Katharine Martha Houghton Hepburn (February 2, 1878 – March 17, 1951) was an American feminist social reformer and a leader of the suffrage movement in the United States. Hepburn served as president of the Connecticut Woman Suffrage Association before joining the National Woman's Party. Alongside Margaret Sanger, Hepburn co-founded the organization that would become Planned Parenthood. She was the mother of Academy Award winning actress Katharine Hepburn.
==Early life==
Katharine Martha Houghton was born on February 2, 1878 in Buffalo, New York to Caroline Garlinghouse and Alfred Augustus Houghton, a member of the Houghton family of Corning Incorporated glass works. She was named in part after her maternal grandmother, Martha Ann Spaulding Garlinghouse. Katharine had two younger sisters, Edith (1879–1948) and Marion (1882–1968). When not in Buffalo, she and her family spent time at their property in the Athol Springs area of Hamburg, New York and in Corning, New York, the seat of the family business. In contrast to the conservative views of the Episcopal Houghton family, Caroline and Alfred were progressive freethinkers.
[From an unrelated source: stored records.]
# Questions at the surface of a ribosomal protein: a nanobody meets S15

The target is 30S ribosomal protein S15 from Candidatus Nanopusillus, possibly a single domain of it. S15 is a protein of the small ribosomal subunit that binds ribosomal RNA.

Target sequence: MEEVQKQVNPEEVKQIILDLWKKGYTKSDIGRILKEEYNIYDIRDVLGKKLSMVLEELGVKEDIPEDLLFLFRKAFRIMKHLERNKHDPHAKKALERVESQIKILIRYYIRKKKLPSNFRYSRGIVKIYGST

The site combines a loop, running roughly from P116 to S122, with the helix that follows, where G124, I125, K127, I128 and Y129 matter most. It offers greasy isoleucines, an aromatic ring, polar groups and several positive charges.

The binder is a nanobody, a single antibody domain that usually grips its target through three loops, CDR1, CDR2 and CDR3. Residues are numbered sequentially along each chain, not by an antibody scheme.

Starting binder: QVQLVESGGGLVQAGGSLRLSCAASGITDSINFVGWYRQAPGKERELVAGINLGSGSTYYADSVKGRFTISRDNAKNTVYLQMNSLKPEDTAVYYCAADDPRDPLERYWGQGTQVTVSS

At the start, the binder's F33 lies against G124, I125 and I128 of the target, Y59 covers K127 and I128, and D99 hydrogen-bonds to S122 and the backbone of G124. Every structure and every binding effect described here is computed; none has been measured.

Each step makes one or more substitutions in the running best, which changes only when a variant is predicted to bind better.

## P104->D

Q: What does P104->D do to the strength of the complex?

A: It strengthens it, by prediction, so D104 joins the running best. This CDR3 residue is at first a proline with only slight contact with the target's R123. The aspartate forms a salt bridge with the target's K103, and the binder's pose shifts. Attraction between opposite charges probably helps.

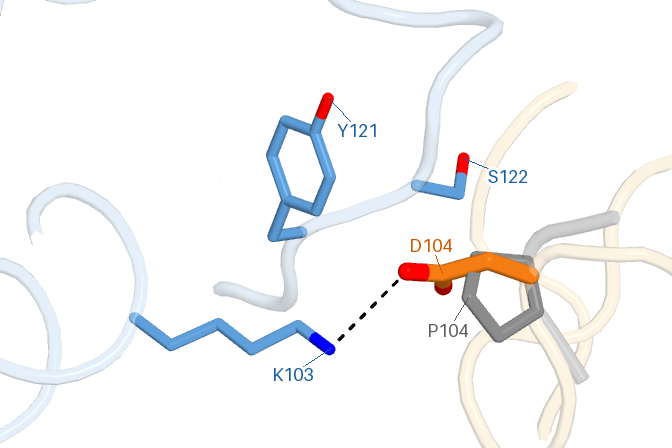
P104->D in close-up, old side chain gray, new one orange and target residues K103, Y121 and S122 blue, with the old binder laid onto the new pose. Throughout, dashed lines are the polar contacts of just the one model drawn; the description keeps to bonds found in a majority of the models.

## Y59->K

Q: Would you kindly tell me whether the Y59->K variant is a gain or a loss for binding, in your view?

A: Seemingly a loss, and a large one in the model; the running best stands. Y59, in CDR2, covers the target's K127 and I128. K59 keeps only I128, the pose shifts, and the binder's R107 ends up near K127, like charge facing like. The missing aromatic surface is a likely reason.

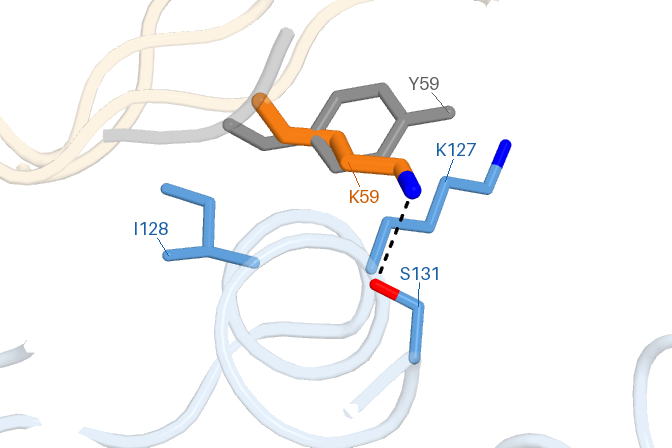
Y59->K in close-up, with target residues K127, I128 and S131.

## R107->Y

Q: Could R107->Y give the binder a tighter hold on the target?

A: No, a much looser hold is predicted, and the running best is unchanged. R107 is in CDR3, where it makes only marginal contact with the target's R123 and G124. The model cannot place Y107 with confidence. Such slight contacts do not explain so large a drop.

Thus, Houghton and her sisters were raised in a household that championed women's education and the ideas of the agnostic orator Robert G. Ingersoll.〔Leaming, Barbara (1995). ''Katharine Hepburn'', p. 54. Crown Publishers, New York. ISBN 0-517-59284-3.〕
In 1892, Alfred Houghton committed suicide, leaving Caroline to raise their three children. Not long after, she was diagnosed with stomach cancer. Before her death in 1894, she inculcated her daughters, especially Katharine as the eldest, with the importance of a college education.
In her will, Caroline Houghton did not name a legal guardian for her daughters, preferring that they be independent to pursue their own aspirations. After her death the girls' education remained a point of contention between the sisters and their uncle, Amory Houghton, Jr. (1837–1909), the family patriarch and president of Corning Glass. While Amory believed young women belonged in finishing school, Katharine had absorbed her mother's insistence on a college education. Despite consistent opposition from the Houghton family, she was able to realize the promise she had made to her mother; Katharine Houghton graduated from Pennsylvania's Bryn Mawr College in 1899, with an A.B. in history and political science. She earned her master's degree in chemistry and physics the following year, although biographer Barbara Leaming claims Houghton's degree was in art history.〔Leaming, p. 81.〕 She then briefly attended Boston's Radcliffe College.〔Leaming, pp. 83, 86.〕 After completing preparatory studies at Baldwin School, her sisters, Edith and Marion, received degrees from Bryn Mawr in 1901 and 1906 respectively.